• Berita Terkini

    Senin, 26 September 2016

    Menyingkap BI Checking; Kaget Di-blacklist, Kredit Jadi Sulit

    Belum banyak nasabah mengetahui apa itu BI Checking.  Ada yang beranggapan ketika namanya masuk dalam daftar BI Checking merupakan “musibah” ketika hendak mengajukan kredit baru. Padahal anggapan seperti itu tidak sepenuhnya benar.

    BICARA soal kredit ke bank, Lastri (nama samaran) punya pengalaman berharga. Pengusaha konveksi di kawasan Jajar, Kecamatan Laweyan ini pernah bergelut dengan kredit macet hingga namanya masuk daftar hitam.

    “Saya tahu ada penilaian itu (daftar hitam, Red) setelah terkena kasus,” ucap Lastri di sebuah rumah makan kawasan Manahan pekan lalu.
    Secara terang-terangan ibu dua anak ini menceritakan usaha yang digelutinya baru berjalan dengan baik sekitar 5-7 tahun terakhir. Istri dari seorang PNS di wilayah Eks Karesidenan itu berulang kali berganti jenis usaha. Mulai dari warung makan, laundry hingga mengembangkan waralaba kuliner modern.
    Sejak awal menggeluti usaha, Lastri  langsung menggunakan jasa kredit perbankan lantaran modal yang dimilikinya minim. “Mustahil buka usaha tanpa kredit bank. Saat pertama usaha, saya kredit Rp 50 juta,” ucapnya belum lama ini.
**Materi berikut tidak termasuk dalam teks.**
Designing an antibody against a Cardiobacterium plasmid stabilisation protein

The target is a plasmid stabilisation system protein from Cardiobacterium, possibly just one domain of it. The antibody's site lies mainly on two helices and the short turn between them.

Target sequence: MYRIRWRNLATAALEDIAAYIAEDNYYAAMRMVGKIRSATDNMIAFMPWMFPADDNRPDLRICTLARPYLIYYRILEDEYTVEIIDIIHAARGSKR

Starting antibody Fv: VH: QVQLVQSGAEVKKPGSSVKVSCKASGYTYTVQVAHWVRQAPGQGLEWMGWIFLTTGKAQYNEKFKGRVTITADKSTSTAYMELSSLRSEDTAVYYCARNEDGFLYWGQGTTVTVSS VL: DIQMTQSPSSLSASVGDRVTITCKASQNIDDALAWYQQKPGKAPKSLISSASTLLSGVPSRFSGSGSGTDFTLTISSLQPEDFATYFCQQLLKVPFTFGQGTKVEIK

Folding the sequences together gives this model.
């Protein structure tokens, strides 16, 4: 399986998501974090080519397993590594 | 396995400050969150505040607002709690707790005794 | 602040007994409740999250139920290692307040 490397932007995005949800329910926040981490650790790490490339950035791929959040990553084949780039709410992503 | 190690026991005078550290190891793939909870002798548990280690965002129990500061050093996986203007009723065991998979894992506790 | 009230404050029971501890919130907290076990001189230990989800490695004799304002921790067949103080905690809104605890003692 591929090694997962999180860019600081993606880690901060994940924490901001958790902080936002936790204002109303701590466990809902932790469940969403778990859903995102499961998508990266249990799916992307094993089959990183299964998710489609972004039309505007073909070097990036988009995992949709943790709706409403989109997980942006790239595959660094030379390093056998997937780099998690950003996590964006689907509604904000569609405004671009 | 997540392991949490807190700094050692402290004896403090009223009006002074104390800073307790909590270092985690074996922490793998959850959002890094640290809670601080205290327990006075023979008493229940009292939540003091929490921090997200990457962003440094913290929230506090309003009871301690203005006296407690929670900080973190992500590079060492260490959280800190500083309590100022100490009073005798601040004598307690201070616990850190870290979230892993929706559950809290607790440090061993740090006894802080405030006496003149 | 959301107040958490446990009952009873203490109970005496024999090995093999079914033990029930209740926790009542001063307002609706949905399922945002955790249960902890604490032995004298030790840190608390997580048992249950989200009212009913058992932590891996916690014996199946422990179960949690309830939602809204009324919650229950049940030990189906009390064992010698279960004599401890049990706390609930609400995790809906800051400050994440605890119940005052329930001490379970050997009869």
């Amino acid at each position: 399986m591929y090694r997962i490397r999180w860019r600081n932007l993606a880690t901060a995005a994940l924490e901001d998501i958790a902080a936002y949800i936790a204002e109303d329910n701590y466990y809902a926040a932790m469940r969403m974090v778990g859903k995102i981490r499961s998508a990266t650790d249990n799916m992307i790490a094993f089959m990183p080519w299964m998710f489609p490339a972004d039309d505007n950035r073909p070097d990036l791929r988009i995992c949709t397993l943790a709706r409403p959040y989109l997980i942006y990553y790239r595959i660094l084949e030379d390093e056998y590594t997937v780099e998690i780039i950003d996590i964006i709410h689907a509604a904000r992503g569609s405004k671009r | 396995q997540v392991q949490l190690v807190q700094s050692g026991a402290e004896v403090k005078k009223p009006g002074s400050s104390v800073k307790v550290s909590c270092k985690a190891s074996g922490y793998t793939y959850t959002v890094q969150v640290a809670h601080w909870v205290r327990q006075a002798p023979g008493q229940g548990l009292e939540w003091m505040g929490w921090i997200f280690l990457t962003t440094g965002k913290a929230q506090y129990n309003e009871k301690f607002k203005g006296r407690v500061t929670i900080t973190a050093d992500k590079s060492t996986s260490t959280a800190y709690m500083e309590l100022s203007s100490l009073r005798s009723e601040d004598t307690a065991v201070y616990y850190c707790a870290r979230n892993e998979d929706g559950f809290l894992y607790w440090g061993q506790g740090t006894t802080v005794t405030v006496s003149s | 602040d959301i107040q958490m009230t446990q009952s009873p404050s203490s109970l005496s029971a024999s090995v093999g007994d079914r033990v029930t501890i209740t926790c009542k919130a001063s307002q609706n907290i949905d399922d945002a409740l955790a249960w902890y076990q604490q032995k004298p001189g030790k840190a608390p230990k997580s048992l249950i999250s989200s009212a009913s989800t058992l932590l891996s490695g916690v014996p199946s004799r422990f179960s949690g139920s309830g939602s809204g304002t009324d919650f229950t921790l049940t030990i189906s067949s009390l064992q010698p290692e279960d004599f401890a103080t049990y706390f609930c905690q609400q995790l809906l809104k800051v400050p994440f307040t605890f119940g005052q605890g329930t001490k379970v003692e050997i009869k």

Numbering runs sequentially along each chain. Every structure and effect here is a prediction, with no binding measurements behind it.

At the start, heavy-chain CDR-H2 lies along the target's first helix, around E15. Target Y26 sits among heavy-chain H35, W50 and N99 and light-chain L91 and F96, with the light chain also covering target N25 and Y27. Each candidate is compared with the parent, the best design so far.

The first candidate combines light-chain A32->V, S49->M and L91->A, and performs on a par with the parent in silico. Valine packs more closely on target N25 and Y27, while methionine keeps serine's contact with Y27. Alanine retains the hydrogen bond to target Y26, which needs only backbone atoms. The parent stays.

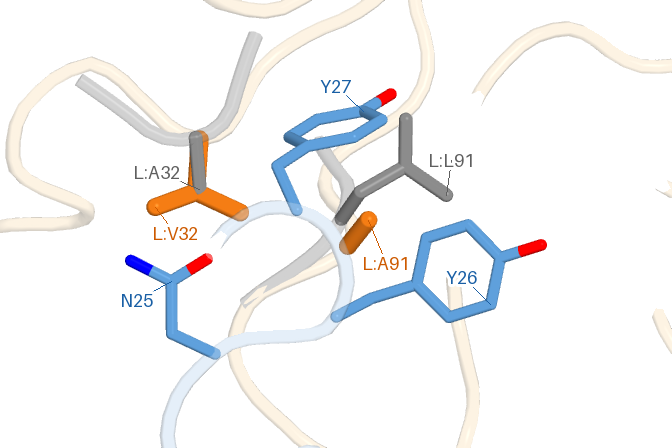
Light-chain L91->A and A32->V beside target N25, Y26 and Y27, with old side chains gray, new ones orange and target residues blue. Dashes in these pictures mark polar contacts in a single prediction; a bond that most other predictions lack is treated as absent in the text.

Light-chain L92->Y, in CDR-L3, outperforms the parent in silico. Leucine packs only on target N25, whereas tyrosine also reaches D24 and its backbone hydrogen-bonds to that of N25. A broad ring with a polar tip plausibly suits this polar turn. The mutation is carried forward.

    Nominal tersebut dia lunasi dengan cara mengangsur selama kurang lebih 3 tahun. Namun belum selesai angsuran, usahanya lebih dulu tutup. Lastri terpaksa berpindah jenis usaha. Kali ini dia  mendirikan usaha patungan dengan rekan-rekannya di komunitas yang bersifat waralaba.

    Jumlah kredit di bank yang berbeda ditambah. “Selain pinjam bank, teman-teman di komunitas menyarankan buka kartu kredit. Saya ikut aja,” terang dia.
    Dengan bantuan relasi kawan-kawannya di komunitas, Lastri mulai bermain kartu kredit. Dia mengaku di dalam komunitas bisnisnya mengajarkan bermain kartu kredit sehingga bisa lancar membayar. Salah satu caranya mereka sebut sistem “setrika”.

    Apa itu sistem “setrika”? Secara sederhana dijelaskan, bahwa setidaknya Lastri harus memiliki tiga kartu kredit. Satu di antara ketiga kartu itu dibiarkan utuh, sedangkan dua lainnya dikuras habis sebagai modal usaha.

    Jika jatuh tempo pembayaran, maka kartu pertama yang masih utuh langsung dicairkan untuk membayar kartu yang kedua, begitu seterusnya. “Karena mbolak-mbalik itu makanya disebut ‘setrika’, kita nggak perlu mikir angsuran,” ucapnya.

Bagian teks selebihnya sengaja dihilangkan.